25. The plasma focus method of claim 24, wherein providing the plasma focus system comprises configuring the tapered tip to taper from a first radius, at a taper start point located between the discharge end and the focus end, to a second radius, at the focus end, wherein a ratio of the first radius to the second radius ranges from about twenty to about one hundred.

26. The plasma focus method of claim 25, wherein the first radius ranges from about 2 cm to about 40 cm and the second radius ranges from about 1 mm to about 20 mm.

27. The plasma focus method of claim 25, wherein configuring the tapered tip comprises providing the tapered tip with a tapering angle ranging from about 40° to about 85°, wherein the tapering angle is defined with respect to a direction parallel to the pinch axis.

28. The plasma focus method of claim 24, wherein configuring the tapered tip comprises providing the tapered tip with a longitudinal extent ranging from about 1 cm to about 10 cm.

29. The plasma focus method of claim 24, wherein applying the discharge driving signal comprises applying the discharge driving signal as a voltage pulse having a peak magnitude ranging from about 12 kV to about 1 MV, a half-cycle pulse duration ranging from about 1 μs to about 50 s, and a peak current amplitude ranging from about 100 kA to about 10 MA.

30. The plasma focus method of claim 24, wherein applying the discharge driving signal comprises applying the discharge driving signal once every one minute to sixty minutes, corresponding to a single-shot operation mode.

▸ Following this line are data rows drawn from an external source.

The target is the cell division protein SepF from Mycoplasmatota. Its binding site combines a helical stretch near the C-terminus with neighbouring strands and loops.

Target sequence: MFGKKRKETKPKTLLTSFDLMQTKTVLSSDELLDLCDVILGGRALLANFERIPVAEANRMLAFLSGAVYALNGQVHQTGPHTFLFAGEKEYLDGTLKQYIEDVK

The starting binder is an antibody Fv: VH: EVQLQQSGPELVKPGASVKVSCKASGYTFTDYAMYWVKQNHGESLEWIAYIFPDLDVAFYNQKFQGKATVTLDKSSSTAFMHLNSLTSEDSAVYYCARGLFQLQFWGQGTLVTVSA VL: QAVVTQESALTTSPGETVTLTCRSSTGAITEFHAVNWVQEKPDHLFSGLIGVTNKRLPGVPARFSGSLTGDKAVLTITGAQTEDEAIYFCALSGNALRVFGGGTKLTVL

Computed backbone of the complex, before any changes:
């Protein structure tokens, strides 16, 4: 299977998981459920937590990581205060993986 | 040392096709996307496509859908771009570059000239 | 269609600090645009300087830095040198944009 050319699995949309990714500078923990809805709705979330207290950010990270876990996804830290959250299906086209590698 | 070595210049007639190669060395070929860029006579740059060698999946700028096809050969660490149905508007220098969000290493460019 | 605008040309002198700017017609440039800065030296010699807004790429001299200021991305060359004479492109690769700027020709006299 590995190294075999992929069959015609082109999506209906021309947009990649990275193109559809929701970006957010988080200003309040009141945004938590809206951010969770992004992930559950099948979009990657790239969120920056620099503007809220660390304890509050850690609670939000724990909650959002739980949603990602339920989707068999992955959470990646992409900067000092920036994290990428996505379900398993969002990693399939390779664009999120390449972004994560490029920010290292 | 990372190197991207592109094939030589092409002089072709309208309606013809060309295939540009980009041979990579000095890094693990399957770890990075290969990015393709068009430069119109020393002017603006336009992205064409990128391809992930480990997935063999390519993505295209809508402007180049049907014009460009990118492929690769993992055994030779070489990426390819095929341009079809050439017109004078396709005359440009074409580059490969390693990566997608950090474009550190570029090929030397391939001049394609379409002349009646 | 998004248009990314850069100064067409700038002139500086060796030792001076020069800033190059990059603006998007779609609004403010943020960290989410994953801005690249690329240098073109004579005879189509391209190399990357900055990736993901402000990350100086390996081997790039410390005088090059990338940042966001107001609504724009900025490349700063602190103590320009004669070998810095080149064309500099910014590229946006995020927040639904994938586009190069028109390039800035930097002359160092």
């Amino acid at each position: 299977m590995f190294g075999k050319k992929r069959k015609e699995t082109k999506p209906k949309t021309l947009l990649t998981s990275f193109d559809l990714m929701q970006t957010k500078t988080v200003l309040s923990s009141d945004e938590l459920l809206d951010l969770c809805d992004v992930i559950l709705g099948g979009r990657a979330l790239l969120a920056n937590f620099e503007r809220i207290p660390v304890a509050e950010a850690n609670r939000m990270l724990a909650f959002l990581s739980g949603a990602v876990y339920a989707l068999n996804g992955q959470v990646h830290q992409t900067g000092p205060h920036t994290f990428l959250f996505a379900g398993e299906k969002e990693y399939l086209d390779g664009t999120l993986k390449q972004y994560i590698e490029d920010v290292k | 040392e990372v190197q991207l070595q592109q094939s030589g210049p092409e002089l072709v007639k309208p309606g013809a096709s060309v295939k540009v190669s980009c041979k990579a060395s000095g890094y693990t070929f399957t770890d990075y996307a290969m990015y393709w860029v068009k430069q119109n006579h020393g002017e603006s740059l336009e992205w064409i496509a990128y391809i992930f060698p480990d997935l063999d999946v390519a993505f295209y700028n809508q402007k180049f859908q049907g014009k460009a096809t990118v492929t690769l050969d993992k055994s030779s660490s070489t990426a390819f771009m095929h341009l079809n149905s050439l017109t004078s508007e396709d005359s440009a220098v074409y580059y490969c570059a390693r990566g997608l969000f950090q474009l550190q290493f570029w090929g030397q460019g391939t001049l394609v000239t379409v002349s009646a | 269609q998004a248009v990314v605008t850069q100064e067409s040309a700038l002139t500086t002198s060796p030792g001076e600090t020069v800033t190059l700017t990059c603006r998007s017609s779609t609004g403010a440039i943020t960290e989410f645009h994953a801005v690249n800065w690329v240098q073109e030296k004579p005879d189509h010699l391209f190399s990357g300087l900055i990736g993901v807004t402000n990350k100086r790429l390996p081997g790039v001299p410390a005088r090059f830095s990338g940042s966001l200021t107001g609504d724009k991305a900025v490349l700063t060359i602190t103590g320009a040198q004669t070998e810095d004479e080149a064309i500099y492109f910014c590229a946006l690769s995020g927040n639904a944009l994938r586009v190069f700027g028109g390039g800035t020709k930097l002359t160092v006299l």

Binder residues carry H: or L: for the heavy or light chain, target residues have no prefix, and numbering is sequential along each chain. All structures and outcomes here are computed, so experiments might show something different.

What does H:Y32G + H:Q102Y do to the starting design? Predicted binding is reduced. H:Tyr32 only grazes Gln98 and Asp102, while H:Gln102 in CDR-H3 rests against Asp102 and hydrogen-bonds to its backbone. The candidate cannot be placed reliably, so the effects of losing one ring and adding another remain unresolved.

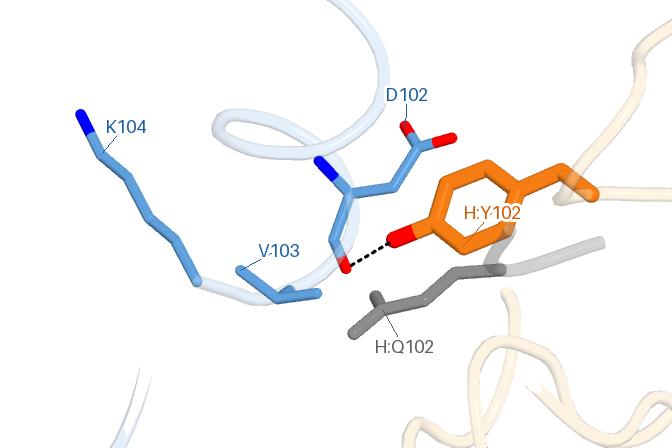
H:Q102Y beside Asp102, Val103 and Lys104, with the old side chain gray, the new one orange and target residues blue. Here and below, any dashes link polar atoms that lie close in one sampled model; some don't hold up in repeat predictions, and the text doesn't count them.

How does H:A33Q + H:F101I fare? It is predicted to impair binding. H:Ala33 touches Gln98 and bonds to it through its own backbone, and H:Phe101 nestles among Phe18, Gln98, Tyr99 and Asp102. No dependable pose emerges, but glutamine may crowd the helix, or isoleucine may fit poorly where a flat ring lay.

31. The plasma focus method of claim 24, wherein applying the discharge driving signal comprises applying the discharge driving signal once every ten milliseconds to ten seconds, corresponding to a repetitive-shot operation mode.

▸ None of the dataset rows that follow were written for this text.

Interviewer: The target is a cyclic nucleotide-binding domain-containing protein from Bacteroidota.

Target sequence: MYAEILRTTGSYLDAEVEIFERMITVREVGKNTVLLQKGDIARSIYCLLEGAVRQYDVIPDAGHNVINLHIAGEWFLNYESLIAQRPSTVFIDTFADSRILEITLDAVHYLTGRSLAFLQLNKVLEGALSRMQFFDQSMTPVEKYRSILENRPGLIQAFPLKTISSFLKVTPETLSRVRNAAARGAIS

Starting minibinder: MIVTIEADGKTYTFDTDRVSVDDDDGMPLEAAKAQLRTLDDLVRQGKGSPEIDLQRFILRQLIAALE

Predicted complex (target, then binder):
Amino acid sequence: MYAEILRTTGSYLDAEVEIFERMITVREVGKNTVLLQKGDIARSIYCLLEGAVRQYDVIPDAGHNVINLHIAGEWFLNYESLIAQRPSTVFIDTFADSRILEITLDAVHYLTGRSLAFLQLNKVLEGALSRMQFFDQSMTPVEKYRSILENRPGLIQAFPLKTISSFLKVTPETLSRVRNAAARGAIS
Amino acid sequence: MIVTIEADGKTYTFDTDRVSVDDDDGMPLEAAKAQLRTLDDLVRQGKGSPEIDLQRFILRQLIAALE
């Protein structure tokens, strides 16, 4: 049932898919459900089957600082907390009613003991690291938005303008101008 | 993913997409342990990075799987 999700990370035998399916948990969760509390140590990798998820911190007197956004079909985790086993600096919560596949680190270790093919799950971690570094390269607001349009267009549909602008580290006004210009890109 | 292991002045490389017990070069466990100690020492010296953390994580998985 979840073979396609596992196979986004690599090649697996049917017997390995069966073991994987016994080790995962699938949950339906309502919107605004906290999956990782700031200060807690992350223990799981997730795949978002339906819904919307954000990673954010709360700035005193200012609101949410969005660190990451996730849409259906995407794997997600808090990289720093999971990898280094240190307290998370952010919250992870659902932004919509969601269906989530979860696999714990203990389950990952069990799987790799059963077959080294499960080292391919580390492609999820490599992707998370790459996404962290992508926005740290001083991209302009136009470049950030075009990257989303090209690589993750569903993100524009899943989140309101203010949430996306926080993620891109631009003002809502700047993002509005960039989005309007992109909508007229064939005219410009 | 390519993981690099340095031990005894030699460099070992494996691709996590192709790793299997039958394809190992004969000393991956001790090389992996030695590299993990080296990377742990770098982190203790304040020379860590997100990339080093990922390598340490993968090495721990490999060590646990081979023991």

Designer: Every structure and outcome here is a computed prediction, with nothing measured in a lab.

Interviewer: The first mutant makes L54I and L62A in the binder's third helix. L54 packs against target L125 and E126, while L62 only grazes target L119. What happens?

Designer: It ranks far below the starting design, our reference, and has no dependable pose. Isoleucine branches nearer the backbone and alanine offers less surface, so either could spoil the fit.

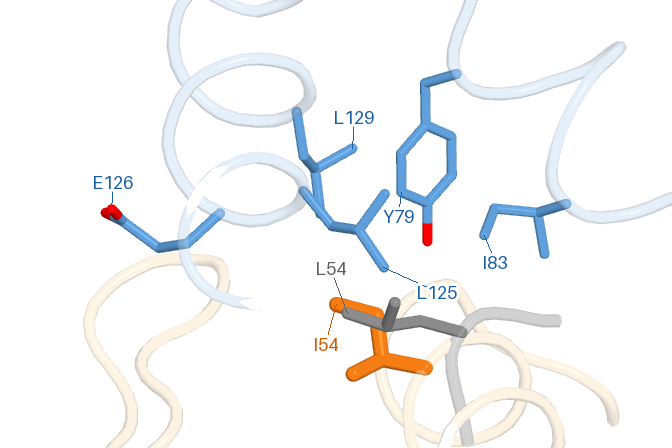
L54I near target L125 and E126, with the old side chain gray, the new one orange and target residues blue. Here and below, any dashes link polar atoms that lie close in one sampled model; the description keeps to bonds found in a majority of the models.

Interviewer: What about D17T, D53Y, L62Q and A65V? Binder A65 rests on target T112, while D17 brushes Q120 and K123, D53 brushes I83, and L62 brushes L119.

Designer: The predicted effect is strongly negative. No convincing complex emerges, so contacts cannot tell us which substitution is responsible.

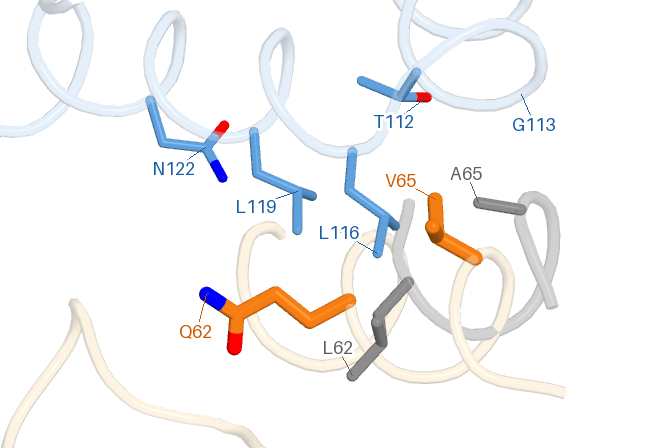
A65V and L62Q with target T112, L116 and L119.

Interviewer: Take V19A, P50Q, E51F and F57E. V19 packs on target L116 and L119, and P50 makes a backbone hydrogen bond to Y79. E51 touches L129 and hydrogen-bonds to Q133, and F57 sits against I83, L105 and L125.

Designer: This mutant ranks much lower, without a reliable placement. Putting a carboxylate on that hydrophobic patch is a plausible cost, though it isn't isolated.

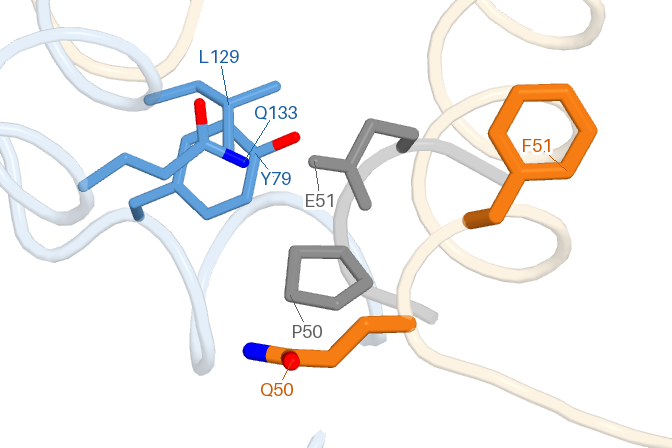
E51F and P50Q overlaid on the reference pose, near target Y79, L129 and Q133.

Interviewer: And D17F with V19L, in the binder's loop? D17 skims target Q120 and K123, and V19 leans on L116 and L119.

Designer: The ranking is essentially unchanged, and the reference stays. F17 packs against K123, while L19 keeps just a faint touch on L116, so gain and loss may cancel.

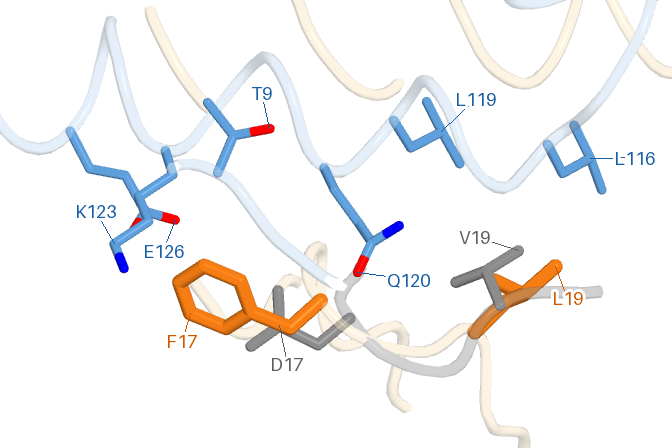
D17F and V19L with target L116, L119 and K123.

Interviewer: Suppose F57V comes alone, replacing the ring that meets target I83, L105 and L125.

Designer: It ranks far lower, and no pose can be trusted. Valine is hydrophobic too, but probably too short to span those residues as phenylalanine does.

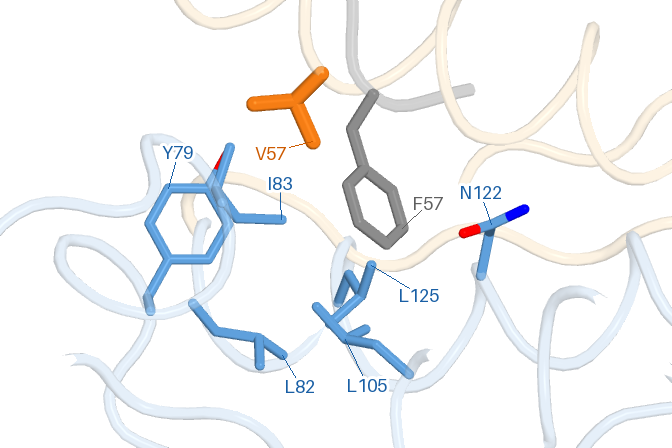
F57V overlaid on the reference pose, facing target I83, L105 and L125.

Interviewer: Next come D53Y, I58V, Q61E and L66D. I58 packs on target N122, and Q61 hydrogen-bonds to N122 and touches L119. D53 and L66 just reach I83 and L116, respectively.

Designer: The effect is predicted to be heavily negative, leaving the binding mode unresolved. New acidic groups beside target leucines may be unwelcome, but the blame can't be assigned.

32. The plasma focus method of claim 24, wherein applying the discharge driving signal comprises controlling the discharge driving signal based on the configuration of the tapered tip to control a speed of the plasma current sheath to reach a maximum sheath speed value ranging from about 100 cm/μs to about 1,000 cm/μs as the plasma current sheath collapses toward the pinch axis to form the plasma pinch.

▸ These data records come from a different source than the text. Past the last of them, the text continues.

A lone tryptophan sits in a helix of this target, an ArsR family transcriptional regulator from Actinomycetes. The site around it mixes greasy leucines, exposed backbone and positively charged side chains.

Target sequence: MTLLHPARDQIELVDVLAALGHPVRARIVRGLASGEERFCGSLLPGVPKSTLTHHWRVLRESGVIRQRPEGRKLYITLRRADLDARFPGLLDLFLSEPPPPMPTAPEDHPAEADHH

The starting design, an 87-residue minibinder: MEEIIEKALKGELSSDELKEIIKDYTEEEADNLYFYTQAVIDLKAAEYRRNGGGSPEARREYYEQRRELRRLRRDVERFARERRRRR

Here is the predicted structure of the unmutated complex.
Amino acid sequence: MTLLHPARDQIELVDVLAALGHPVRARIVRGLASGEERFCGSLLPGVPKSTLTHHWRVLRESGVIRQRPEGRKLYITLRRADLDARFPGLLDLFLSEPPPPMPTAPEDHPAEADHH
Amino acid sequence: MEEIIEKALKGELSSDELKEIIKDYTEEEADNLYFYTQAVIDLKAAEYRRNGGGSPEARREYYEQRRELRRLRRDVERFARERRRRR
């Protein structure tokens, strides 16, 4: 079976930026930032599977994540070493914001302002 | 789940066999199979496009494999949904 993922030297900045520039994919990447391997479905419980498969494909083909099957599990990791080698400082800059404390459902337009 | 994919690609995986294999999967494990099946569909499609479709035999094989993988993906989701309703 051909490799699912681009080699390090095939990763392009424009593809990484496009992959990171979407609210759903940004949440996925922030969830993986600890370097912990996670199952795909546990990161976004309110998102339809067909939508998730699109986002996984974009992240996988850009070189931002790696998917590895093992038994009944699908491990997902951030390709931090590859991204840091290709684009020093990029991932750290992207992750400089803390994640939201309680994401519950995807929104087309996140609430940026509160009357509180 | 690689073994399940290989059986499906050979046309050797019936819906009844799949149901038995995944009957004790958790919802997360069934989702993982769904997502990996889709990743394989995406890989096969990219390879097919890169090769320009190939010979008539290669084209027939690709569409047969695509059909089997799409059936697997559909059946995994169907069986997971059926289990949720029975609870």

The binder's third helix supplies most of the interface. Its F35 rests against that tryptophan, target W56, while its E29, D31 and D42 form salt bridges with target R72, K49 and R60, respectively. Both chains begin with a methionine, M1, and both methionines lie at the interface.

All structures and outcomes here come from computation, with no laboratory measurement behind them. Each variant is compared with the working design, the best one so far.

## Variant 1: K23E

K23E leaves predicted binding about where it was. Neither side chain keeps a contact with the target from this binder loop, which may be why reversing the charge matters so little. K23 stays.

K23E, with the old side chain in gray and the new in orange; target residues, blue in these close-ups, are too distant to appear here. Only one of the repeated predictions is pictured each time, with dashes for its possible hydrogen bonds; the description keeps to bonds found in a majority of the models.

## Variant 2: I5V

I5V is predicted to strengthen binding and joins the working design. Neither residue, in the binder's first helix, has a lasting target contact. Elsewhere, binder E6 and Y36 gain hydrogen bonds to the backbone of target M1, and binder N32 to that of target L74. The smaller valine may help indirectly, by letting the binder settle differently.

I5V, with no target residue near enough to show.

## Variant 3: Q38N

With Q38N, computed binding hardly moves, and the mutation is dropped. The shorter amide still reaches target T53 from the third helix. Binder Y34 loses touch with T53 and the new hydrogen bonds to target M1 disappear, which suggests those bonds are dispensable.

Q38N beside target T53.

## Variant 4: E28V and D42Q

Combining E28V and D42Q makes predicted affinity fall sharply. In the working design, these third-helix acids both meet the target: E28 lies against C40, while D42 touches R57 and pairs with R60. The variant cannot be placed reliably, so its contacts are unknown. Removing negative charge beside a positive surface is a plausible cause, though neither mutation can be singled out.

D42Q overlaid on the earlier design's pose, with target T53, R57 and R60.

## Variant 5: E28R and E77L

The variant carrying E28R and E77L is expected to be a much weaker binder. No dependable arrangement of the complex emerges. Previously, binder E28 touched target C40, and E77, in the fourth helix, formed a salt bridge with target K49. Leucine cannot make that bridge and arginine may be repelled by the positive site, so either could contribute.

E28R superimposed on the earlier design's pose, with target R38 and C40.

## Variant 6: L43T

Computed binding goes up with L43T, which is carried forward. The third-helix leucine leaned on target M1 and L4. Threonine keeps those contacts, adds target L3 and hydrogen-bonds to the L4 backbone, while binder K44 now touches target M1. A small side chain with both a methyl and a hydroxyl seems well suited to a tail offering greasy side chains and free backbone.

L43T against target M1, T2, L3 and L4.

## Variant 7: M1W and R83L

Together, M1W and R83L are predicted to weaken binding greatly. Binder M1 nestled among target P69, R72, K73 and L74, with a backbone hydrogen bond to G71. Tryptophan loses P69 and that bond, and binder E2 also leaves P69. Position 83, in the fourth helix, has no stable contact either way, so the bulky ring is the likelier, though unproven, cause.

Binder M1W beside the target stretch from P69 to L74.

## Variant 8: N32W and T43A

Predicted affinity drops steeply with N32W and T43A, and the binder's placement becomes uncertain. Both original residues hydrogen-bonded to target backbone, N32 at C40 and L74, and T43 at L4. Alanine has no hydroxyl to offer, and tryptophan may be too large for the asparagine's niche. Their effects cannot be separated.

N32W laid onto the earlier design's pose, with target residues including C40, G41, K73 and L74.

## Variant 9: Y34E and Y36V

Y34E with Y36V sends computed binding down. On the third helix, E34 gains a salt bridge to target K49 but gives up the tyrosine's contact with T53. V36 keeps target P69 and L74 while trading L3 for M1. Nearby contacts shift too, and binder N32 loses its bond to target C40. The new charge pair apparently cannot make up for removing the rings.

33. The plasma focus method of claim 24, wherein applying the discharge driving signal comprises controlling the discharge driving signal based on the configuration of the tapered tip to form the plasma pinch with a pinch temperature ranging from about 30 keV to about 500 keV.

34. The plasma focus method of claim 24, wherein applying the discharge driving signal comprises controlling the discharge driving signal to control a speed of the plasma current sheath prior to the tapered tip to remain below a threshold sheath speed value at which the plasma current sheath undergoes mass-field-force-field separation.

35. The plasma focus method of claim 34, wherein the threshold sheath speed value is about 10 cm/μs.

36. The plasma focus method of claim 24, wherein providing the plasma focus system comprises enclosing at least part of the electrode assembly in a vacuum chamber configured to contain the process gas therein.

37. The plasma focus method of claim 24, wherein the aneutronic fusion fuel comprises decaborane B10H4, for the p-11B reaction; or deuterium-helium-3, for the D-3He reaction; or helium-3, for the 3He-3He reaction; or lithium hydride, for the p-6Li reaction or the p-7Li reaction; or lithium deuteride for the D-6Li reaction; or any combination thereof.

38. The plasma focus method of claim 24, further comprising: extracting energy from reaction products of the aneutronic fusion reactions; andconverting the extracted energy into electricity.